Но внезапно это перестало иметь значение. Внезапно ее позвоночник стал железным. На языке появился привкус крови, как будто боль Прии была внутри нее. Ей не нужны были ни цветы, ни двор, ни милости принцессы, чтобы быть той, кем она была.

"Прамила", - сказала она. Ее прежний голос прозвучал из глубины воды. "Опусти нож. Ты никогда раньше не убивала. Начнешь ли ты с этого?"

Прамила замолчала. После трепета Малини ее внезапно появившаяся сила была сама по себе оружием.

"Я могу сделать все, что нужно", - процедила Прамила.

"Нужно ли убивать простую служанку?" спросила Малини, позволив своему голосу сорваться с ее губ, как шелковой петле. "Ну же, Прамила. Ты никогда не была жестокой". Ложь. Но Прамила поверила в эту ложь, и она показалась ей правдой. "Единственное необходимое убийство, которое ты должна совершить, это мое. И ты уклоняешься даже от этого, не так ли? Ты кормишь меня цветком-иглой, но не настолько, чтобы быстро убить меня. Ты умоляешь меня выбрать костер, но сама не зажжешь его подо мной.

"В этом ты очень похожа на моего брата". Малини позволила жалости просочиться в свой тон. "Он тоже не выносит, когда на его руках кровь. В конце концов, он решил пустить мою кровь на твои руки. Скажи мне, он недоволен тем, что я все еще живу?

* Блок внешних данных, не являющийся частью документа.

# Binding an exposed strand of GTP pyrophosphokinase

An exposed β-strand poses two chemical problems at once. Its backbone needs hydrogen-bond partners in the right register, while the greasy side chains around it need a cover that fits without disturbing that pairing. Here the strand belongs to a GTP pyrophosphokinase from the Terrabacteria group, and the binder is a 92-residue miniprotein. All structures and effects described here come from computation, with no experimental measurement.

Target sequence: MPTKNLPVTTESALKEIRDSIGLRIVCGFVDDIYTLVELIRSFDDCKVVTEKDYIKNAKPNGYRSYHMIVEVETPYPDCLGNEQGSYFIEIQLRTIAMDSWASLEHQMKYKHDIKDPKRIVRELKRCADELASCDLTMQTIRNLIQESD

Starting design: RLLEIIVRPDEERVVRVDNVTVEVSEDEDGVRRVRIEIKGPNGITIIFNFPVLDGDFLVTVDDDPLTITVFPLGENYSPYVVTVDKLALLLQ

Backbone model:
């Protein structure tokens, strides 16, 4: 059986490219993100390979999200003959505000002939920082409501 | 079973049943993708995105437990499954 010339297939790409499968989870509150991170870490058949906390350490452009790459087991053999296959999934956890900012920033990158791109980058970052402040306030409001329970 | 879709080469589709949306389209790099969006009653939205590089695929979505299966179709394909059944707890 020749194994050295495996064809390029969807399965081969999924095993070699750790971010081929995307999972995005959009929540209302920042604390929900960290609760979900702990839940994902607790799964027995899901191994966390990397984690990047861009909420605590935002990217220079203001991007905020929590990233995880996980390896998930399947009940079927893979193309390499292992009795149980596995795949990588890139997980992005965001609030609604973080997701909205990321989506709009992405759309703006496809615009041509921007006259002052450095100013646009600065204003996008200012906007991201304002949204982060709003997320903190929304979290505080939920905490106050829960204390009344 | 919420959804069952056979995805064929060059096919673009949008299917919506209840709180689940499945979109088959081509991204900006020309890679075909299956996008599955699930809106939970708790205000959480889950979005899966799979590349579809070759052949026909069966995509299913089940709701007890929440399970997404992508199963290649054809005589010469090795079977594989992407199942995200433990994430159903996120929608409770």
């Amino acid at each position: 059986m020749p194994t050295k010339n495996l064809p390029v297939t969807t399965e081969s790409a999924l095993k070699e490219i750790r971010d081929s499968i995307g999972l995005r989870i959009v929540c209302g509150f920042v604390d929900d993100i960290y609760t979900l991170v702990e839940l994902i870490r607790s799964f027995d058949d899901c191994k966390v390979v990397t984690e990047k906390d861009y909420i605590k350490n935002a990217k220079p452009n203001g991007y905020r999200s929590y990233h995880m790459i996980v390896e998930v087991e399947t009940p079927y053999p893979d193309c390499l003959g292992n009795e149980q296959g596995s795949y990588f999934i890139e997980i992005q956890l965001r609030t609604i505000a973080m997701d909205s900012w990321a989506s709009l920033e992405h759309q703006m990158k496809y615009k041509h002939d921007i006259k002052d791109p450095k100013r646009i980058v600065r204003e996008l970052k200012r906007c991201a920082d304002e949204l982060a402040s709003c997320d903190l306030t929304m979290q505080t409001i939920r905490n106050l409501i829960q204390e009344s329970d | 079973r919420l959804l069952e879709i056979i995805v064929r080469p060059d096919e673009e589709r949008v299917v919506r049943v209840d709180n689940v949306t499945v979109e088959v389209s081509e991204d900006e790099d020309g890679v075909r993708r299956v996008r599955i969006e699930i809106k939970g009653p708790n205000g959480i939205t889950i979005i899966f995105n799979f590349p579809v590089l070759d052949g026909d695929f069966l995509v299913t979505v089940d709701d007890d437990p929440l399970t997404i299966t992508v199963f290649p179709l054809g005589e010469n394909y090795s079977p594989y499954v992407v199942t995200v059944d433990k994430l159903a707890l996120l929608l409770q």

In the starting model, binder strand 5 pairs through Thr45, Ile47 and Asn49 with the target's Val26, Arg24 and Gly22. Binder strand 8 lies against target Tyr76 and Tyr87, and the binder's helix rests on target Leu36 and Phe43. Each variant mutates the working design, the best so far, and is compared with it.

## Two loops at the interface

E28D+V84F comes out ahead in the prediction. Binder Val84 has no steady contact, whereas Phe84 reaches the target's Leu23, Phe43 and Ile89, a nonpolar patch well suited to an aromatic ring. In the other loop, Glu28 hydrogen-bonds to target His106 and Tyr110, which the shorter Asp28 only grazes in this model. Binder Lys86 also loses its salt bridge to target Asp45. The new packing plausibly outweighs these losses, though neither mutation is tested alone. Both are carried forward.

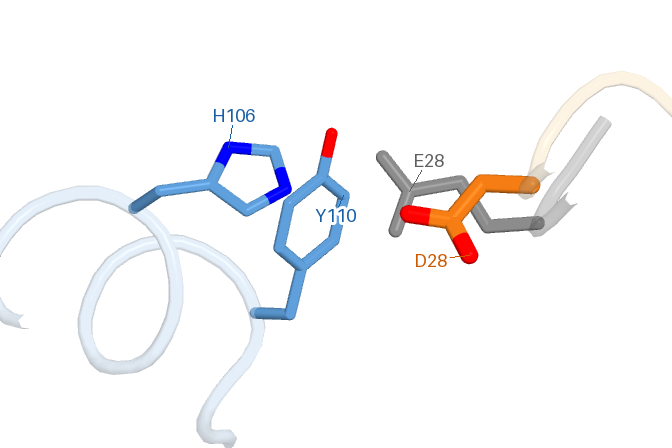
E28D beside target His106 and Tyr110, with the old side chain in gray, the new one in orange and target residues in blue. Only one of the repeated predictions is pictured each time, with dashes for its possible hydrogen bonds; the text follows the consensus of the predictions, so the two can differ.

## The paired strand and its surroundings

Неужели мое дальнейшее выживание - это неудача?"

"Я столько раз мечтала убить тебя сама", - прошипела Прамила. "Поверь мне, мечтала. Я не боюсь крови на своих руках. Но в отличие от тебя, принцесса, я стараюсь поступать правильно. Я так старалась, чтобы твоя смерть очистила тебя. Но теперь, теперь я снова и снова просыпаюсь от сна, пронизанного кошмарами, теперь я вижу одурманенные сны, в которых кричит моя дочь..." Прамила сглотнула. Она подняла нож еще выше.

По горлу Прии потекла густая струйка крови.

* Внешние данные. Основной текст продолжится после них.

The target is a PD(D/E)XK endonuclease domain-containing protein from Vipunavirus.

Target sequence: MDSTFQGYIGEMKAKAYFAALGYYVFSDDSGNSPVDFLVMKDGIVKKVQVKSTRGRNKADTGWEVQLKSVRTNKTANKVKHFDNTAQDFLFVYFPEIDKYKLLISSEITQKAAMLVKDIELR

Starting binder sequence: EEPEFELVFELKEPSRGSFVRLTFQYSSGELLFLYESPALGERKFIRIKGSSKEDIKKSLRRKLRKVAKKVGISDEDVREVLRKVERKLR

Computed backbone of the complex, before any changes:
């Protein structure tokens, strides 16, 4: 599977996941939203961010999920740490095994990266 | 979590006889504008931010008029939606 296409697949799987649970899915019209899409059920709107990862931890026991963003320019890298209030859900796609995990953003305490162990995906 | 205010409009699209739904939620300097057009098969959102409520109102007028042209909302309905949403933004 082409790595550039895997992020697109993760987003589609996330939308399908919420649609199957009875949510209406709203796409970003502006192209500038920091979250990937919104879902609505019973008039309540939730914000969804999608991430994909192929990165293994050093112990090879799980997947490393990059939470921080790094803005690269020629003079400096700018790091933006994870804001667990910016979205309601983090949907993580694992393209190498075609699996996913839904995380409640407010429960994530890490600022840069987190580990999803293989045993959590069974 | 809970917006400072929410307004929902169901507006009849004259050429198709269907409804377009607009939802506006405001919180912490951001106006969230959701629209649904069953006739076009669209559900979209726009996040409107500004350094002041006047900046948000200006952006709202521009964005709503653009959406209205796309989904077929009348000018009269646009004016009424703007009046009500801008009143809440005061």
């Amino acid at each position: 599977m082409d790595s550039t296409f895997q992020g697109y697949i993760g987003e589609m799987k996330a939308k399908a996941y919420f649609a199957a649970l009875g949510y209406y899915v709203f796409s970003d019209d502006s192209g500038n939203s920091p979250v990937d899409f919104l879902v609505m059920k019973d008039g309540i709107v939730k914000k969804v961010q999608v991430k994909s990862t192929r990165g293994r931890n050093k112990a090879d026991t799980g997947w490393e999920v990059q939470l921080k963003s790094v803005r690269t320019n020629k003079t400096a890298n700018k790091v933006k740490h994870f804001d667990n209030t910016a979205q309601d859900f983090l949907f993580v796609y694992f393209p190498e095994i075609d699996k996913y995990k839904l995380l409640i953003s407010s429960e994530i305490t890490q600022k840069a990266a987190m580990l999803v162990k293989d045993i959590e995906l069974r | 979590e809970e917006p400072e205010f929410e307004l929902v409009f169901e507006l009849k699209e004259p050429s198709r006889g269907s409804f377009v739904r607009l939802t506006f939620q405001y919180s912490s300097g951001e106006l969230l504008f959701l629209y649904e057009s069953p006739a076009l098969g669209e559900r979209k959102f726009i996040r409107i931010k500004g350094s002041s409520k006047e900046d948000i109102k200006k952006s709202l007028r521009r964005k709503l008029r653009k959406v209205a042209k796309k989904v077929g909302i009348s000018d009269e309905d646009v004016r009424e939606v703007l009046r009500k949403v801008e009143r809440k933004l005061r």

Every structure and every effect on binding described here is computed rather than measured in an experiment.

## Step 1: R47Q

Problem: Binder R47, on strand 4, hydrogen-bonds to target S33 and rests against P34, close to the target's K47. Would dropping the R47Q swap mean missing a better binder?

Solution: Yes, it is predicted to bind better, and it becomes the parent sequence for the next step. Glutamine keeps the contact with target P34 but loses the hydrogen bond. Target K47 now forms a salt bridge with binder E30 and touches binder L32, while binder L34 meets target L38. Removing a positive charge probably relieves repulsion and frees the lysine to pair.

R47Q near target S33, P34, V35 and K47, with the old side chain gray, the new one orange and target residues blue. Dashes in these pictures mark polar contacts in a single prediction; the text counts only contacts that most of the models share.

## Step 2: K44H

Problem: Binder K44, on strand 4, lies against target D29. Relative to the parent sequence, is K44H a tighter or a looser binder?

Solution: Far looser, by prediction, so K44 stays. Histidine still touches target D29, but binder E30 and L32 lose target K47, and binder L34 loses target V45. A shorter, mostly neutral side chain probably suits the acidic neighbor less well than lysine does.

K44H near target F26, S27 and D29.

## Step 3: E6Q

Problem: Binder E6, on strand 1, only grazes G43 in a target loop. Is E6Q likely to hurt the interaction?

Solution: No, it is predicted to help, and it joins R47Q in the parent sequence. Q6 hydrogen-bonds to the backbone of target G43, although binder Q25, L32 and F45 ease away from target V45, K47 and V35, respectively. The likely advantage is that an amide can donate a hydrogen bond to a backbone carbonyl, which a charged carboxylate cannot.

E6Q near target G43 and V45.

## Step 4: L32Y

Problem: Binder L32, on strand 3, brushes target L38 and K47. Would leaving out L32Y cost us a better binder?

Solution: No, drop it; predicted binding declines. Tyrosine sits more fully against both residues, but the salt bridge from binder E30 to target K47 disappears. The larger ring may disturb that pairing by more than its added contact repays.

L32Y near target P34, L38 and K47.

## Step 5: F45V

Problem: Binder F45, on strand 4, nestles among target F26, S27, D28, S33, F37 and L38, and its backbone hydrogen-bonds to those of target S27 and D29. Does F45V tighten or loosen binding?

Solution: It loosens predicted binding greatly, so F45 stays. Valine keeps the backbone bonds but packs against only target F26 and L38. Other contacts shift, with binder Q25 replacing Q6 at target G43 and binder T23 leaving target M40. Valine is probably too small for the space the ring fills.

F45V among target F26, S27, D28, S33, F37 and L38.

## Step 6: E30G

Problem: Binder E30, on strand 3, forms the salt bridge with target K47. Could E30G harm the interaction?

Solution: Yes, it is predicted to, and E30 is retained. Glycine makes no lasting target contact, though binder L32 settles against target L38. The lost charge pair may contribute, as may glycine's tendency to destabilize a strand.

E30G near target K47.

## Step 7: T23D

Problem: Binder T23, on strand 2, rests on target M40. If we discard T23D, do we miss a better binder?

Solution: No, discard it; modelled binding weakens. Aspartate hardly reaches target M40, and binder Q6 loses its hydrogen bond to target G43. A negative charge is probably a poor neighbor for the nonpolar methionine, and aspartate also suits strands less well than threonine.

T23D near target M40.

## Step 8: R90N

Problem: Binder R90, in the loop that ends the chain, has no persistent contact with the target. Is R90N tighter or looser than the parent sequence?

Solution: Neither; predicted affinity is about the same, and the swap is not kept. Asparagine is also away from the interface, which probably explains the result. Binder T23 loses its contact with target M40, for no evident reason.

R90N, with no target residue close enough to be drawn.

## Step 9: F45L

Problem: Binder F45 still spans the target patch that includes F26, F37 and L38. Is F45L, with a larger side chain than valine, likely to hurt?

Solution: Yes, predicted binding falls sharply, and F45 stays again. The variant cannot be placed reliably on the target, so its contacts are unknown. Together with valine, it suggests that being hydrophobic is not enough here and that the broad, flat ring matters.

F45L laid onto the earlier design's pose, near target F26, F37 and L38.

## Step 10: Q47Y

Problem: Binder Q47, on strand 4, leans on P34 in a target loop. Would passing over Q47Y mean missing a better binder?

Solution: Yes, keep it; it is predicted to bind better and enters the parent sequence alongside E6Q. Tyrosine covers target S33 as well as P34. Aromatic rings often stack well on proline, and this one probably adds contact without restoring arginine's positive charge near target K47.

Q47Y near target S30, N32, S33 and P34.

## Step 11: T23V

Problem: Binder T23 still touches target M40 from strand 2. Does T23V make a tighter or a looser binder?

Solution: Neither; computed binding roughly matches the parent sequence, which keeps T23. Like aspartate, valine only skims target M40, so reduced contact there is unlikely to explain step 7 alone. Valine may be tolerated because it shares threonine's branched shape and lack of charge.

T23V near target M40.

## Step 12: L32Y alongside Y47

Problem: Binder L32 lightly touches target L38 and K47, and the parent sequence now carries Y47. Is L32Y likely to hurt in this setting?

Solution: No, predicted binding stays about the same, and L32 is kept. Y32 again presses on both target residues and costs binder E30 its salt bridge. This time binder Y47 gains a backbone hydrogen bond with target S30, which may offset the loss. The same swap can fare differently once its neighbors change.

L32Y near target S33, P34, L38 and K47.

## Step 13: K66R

"Не делай ей больно", - сказала Малини и с ужасом услышала, как ее голос сам собой прервался. Клянусь матерями, одно дело дрожать, когда она решила это сделать. Совсем другое - делать это сейчас, когда властный голос на мгновение заставил Прамилу замереть и, возможно, сможет сделать это снова. "Не надо, Прамила, она ничто".

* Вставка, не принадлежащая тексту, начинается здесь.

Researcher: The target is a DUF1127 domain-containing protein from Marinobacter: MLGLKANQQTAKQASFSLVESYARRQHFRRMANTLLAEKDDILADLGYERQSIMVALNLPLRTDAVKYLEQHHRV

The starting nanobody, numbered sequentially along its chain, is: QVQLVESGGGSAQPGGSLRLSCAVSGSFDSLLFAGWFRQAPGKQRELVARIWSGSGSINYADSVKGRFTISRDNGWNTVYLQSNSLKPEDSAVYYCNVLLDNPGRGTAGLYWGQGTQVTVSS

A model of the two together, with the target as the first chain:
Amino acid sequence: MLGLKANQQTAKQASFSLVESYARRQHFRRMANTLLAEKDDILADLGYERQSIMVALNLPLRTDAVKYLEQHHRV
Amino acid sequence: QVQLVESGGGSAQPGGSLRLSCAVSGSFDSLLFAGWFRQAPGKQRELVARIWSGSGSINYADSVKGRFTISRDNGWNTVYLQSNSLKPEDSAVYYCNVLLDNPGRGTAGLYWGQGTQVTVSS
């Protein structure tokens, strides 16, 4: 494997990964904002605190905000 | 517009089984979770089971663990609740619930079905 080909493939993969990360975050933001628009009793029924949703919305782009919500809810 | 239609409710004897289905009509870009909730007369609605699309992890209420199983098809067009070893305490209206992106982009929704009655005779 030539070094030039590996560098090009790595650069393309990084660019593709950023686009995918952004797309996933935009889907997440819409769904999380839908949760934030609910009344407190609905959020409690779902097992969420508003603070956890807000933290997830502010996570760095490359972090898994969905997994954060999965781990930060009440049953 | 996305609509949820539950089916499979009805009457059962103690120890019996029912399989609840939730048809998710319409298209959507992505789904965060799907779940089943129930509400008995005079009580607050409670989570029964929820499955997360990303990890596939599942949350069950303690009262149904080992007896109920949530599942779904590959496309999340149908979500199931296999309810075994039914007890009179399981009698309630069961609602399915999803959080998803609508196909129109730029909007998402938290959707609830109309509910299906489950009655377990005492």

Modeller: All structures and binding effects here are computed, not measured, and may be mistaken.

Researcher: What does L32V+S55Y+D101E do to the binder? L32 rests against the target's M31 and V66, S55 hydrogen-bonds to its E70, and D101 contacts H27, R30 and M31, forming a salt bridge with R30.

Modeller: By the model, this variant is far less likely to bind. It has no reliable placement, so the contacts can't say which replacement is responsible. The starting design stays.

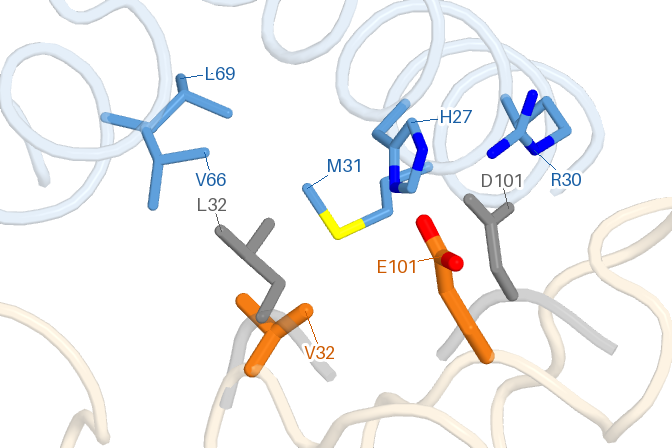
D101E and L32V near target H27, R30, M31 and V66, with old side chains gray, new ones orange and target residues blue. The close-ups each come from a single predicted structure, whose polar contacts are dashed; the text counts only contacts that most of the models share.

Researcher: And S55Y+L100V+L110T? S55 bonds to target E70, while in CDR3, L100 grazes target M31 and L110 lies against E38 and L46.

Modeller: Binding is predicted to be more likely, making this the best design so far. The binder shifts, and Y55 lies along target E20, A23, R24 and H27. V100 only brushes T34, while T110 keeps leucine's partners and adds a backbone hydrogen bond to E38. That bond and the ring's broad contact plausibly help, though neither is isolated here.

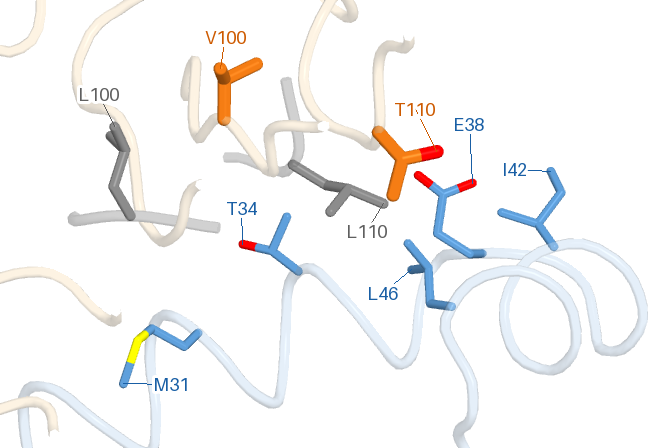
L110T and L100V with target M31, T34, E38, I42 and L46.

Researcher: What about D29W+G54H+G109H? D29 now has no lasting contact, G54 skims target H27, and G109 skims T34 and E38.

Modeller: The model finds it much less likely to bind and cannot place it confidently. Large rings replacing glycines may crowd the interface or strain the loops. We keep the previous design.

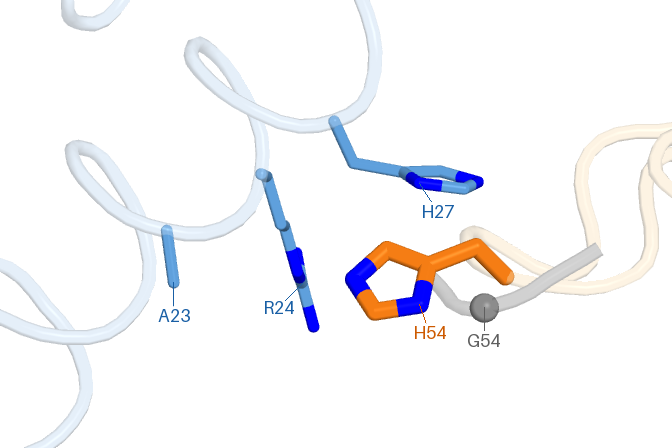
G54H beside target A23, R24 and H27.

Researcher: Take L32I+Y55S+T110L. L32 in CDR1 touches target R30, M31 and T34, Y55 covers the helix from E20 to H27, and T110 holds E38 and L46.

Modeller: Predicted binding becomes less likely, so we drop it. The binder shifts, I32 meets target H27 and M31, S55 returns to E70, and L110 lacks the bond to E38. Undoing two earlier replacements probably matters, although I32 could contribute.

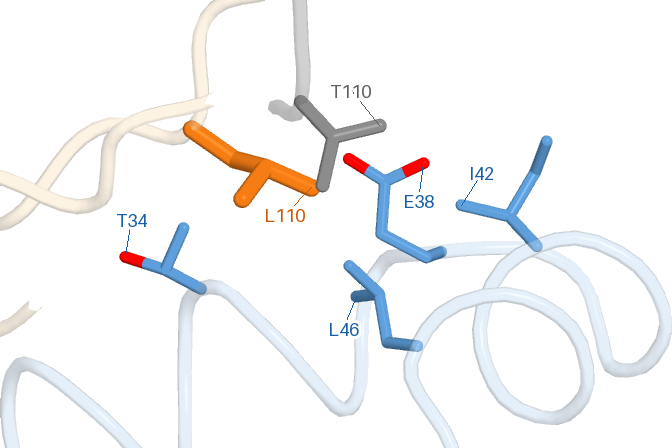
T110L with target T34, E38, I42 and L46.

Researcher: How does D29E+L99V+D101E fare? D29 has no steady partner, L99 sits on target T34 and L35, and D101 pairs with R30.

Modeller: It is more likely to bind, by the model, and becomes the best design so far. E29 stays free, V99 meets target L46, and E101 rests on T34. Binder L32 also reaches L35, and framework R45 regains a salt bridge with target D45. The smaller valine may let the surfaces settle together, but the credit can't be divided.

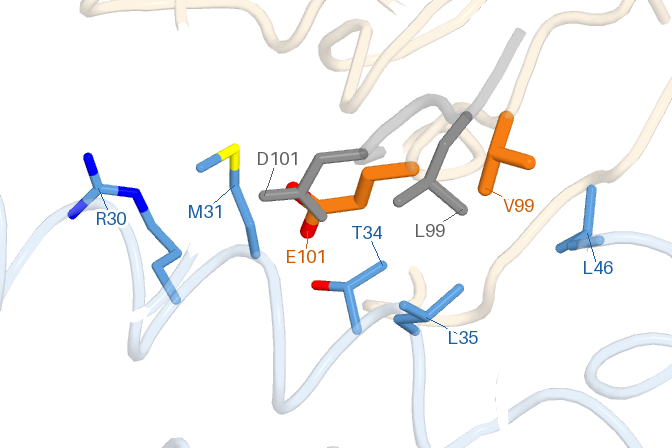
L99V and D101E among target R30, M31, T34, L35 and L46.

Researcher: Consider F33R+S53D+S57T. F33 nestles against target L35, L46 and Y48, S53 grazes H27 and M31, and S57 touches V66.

"" Ничто, - повторила Прамила. " Ничто, и все же - посмотри на себя. Ты собираешься плакать? Я думаю, что можешь. Если ты настолько унижена, что готова плакать из-за служанки, тогда - хорошо. Хорошо!" Смех Прамилы был больше похож на всхлип, на преследующую ее ленту горя. "Ты забрала у меня все!"

В прошлом Малини чувствовала себя беспомощной. Сейчас она не чувствовала себя беспомощной, хотя должна была бы. Ее щека пульсировала. В голове у нее кружились звезды.

"Если ты убьешь ее, - сказала она голосом, который, казалось, доносился откуда-то издалека, откуда-то из давних времен, за пределами смертных жизней, - ты не знаешь, что ты сделаешь со мной. Я увижу, как ты погибнешь, Прамила. Я увижу, как погибнут твои живые дочери. Я вычеркну из этого мира все, что приносит тебе радость. Я убью не только твою плоть. Я убью твое сердце и дух, и саму память о твоем имени и твоем роде. Я клянусь."